> **WHAT YOU NEED TO DO**: Write the lines below out exactly, dropping each picture.

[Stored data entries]

>>>

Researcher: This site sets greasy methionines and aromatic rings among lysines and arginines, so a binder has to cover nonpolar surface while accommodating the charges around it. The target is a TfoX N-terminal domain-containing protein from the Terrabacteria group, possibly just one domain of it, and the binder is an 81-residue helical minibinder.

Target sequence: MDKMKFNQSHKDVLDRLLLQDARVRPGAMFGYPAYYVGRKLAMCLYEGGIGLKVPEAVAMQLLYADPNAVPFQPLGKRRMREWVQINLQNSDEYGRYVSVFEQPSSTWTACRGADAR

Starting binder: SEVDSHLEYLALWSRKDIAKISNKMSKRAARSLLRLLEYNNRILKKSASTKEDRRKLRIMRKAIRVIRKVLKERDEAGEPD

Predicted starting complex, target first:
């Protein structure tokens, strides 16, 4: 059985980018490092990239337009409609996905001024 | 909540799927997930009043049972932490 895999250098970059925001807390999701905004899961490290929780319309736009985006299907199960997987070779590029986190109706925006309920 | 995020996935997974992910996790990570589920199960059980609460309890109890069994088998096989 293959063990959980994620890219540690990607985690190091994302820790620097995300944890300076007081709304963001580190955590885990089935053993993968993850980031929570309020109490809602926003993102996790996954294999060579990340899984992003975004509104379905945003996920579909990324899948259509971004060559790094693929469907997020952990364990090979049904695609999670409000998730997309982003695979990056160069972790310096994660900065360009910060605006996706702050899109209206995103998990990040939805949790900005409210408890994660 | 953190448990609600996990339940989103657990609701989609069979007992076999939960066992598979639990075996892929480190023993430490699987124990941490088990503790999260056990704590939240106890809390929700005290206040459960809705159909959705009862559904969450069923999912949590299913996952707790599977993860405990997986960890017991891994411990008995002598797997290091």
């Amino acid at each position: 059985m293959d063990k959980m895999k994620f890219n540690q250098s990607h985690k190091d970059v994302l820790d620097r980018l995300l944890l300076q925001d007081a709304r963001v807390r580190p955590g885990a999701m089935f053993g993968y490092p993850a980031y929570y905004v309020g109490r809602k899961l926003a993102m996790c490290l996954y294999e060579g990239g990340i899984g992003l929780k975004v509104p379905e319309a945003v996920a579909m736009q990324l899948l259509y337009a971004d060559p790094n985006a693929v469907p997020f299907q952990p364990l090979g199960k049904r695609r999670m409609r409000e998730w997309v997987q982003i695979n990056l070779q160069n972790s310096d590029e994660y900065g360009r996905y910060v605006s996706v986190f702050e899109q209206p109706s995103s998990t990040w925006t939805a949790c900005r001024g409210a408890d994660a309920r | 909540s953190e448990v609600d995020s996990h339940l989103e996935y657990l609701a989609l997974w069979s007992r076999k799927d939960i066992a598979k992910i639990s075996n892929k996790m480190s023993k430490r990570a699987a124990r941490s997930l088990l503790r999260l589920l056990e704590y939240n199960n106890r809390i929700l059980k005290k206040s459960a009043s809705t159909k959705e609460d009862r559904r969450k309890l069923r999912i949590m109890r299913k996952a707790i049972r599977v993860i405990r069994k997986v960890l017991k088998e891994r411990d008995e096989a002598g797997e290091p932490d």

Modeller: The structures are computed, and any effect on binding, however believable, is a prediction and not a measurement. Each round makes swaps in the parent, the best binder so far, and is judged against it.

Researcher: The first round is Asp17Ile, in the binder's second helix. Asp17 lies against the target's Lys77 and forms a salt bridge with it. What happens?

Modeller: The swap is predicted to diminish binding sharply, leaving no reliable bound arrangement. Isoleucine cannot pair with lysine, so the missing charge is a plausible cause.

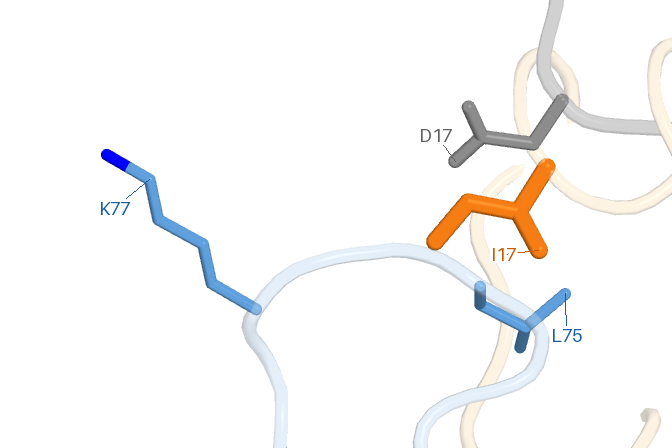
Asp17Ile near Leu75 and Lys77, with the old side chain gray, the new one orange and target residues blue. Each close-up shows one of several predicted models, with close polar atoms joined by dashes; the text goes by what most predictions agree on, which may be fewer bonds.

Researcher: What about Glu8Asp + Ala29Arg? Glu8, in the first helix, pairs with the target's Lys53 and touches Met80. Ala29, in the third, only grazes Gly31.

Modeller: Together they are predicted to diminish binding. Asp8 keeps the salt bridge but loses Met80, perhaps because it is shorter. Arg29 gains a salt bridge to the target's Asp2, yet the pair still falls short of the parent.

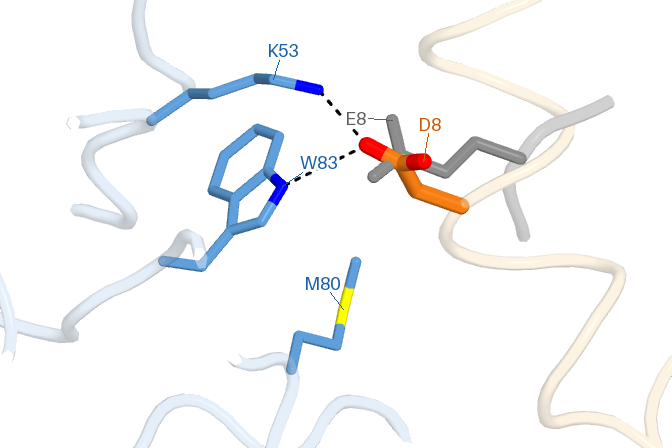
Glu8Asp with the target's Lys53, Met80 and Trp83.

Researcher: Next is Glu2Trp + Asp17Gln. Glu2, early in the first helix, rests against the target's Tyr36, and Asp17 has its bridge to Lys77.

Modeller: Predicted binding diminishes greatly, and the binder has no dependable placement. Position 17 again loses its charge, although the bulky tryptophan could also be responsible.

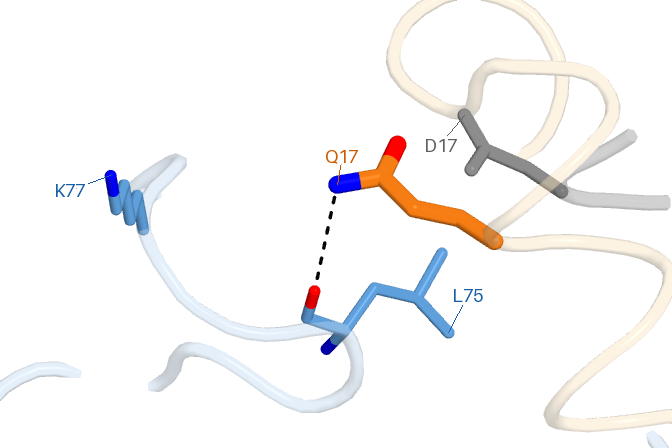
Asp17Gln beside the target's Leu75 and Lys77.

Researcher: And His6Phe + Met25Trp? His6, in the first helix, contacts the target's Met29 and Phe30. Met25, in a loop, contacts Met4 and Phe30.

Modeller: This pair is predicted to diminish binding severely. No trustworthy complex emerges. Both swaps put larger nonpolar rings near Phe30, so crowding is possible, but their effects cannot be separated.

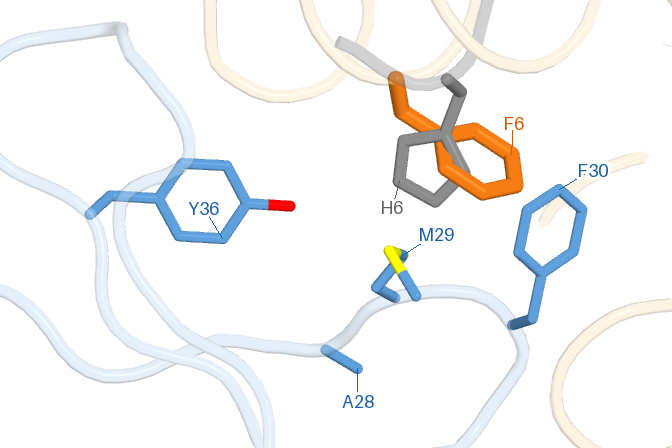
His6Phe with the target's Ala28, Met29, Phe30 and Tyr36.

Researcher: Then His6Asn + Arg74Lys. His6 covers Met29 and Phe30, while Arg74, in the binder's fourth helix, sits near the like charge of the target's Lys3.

<<<

> **ANSWER**:
Researcher: This site sets greasy methionines and aromatic rings among lysines and arginines, so a binder has to cover nonpolar surface while accommodating the charges around it. The target is a TfoX N-terminal domain-containing protein from the Terrabacteria group, possibly just one domain of it, and the binder is an 81-residue helical minibinder.

Target sequence: MDKMKFNQSHKDVLDRLLLQDARVRPGAMFGYPAYYVGRKLAMCLYEGGIGLKVPEAVAMQLLYADPNAVPFQPLGKRRMREWVQINLQNSDEYGRYVSVFEQPSSTWTACRGADAR

Starting binder: SEVDSHLEYLALWSRKDIAKISNKMSKRAARSLLRLLEYNNRILKKSASTKEDRRKLRIMRKAIRVIRKVLKERDEAGEPD

Predicted starting complex, target first:
């Protein structure tokens, strides 16, 4: 059985980018490092990239337009409609996905001024 | 909540799927997930009043049972932490 895999250098970059925001807390999701905004899961490290929780319309736009985006299907199960997987070779590029986190109706925006309920 | 995020996935997974992910996790990570589920199960059980609460309890109890069994088998096989 293959063990959980994620890219540690990607985690190091994302820790620097995300944890300076007081709304963001580190955590885990089935053993993968993850980031929570309020109490809602926003993102996790996954294999060579990340899984992003975004509104379905945003996920579909990324899948259509971004060559790094693929469907997020952990364990090979049904695609999670409000998730997309982003695979990056160069972790310096994660900065360009910060605006996706702050899109209206995103998990990040939805949790900005409210408890994660 | 953190448990609600996990339940989103657990609701989609069979007992076999939960066992598979639990075996892929480190023993430490699987124990941490088990503790999260056990704590939240106890809390929700005290206040459960809705159909959705009862559904969450069923999912949590299913996952707790599977993860405990997986960890017991891994411990008995002598797997290091």
């Amino acid at each position: 059985m293959d063990k959980m895999k994620f890219n540690q250098s990607h985690k190091d970059v994302l820790d620097r980018l995300l944890l300076q925001d007081a709304r963001v807390r580190p955590g885990a999701m089935f053993g993968y490092p993850a980031y929570y905004v309020g109490r809602k899961l926003a993102m996790c490290l996954y294999e060579g990239g990340i899984g992003l929780k975004v509104p379905e319309a945003v996920a579909m736009q990324l899948l259509y337009a971004d060559p790094n985006a693929v469907p997020f299907q952990p364990l090979g199960k049904r695609r999670m409609r409000e998730w997309v997987q982003i695979n990056l070779q160069n972790s310096d590029e994660y900065g360009r996905y910060v605006s996706v986190f702050e899109q209206p109706s995103s998990t990040w925006t939805a949790c900005r001024g409210a408890d994660a309920r | 909540s953190e448990v609600d995020s996990h339940l989103e996935y657990l609701a989609l997974w069979s007992r076999k799927d939960i066992a598979k992910i639990s075996n892929k996790m480190s023993k430490r990570a699987a124990r941490s997930l088990l503790r999260l589920l056990e704590y939240n199960n106890r809390i929700l059980k005290k206040s459960a009043s809705t159909k959705e609460d009862r559904r969450k309890l069923r999912i949590m109890r299913k996952a707790i049972r599977v993860i405990r069994k997986v960890l017991k088998e891994r411990d008995e096989a002598g797997e290091p932490d």

Modeller: The structures are computed, and any effect on binding, however believable, is a prediction and not a measurement. Each round makes swaps in the parent, the best binder so far, and is judged against it.

Researcher: The first round is Asp17Ile, in the binder's second helix. Asp17 lies against the target's Lys77 and forms a salt bridge with it. What happens?

Modeller: The swap is predicted to diminish binding sharply, leaving no reliable bound arrangement. Isoleucine cannot pair with lysine, so the missing charge is a plausible cause.

Asp17Ile near Leu75 and Lys77, with the old side chain gray, the new one orange and target residues blue. Each close-up shows one of several predicted models, with close polar atoms joined by dashes; the text goes by what most predictions agree on, which may be fewer bonds.

Researcher: What about Glu8Asp + Ala29Arg? Glu8, in the first helix, pairs with the target's Lys53 and touches Met80. Ala29, in the third, only grazes Gly31.

Modeller: Together they are predicted to diminish binding. Asp8 keeps the salt bridge but loses Met80, perhaps because it is shorter. Arg29 gains a salt bridge to the target's Asp2, yet the pair still falls short of the parent.

Glu8Asp with the target's Lys53, Met80 and Trp83.

Researcher: Next is Glu2Trp + Asp17Gln. Glu2, early in the first helix, rests against the target's Tyr36, and Asp17 has its bridge to Lys77.

Modeller: Predicted binding diminishes greatly, and the binder has no dependable placement. Position 17 again loses its charge, although the bulky tryptophan could also be responsible.

Asp17Gln beside the target's Leu75 and Lys77.

Researcher: And His6Phe + Met25Trp? His6, in the first helix, contacts the target's Met29 and Phe30. Met25, in a loop, contacts Met4 and Phe30.

Modeller: This pair is predicted to diminish binding severely. No trustworthy complex emerges. Both swaps put larger nonpolar rings near Phe30, so crowding is possible, but their effects cannot be separated.

His6Phe with the target's Ala28, Met29, Phe30 and Tyr36.

Researcher: Then His6Asn + Arg74Lys. His6 covers Met29 and Phe30, while Arg74, in the binder's fourth helix, sits near the like charge of the target's Lys3.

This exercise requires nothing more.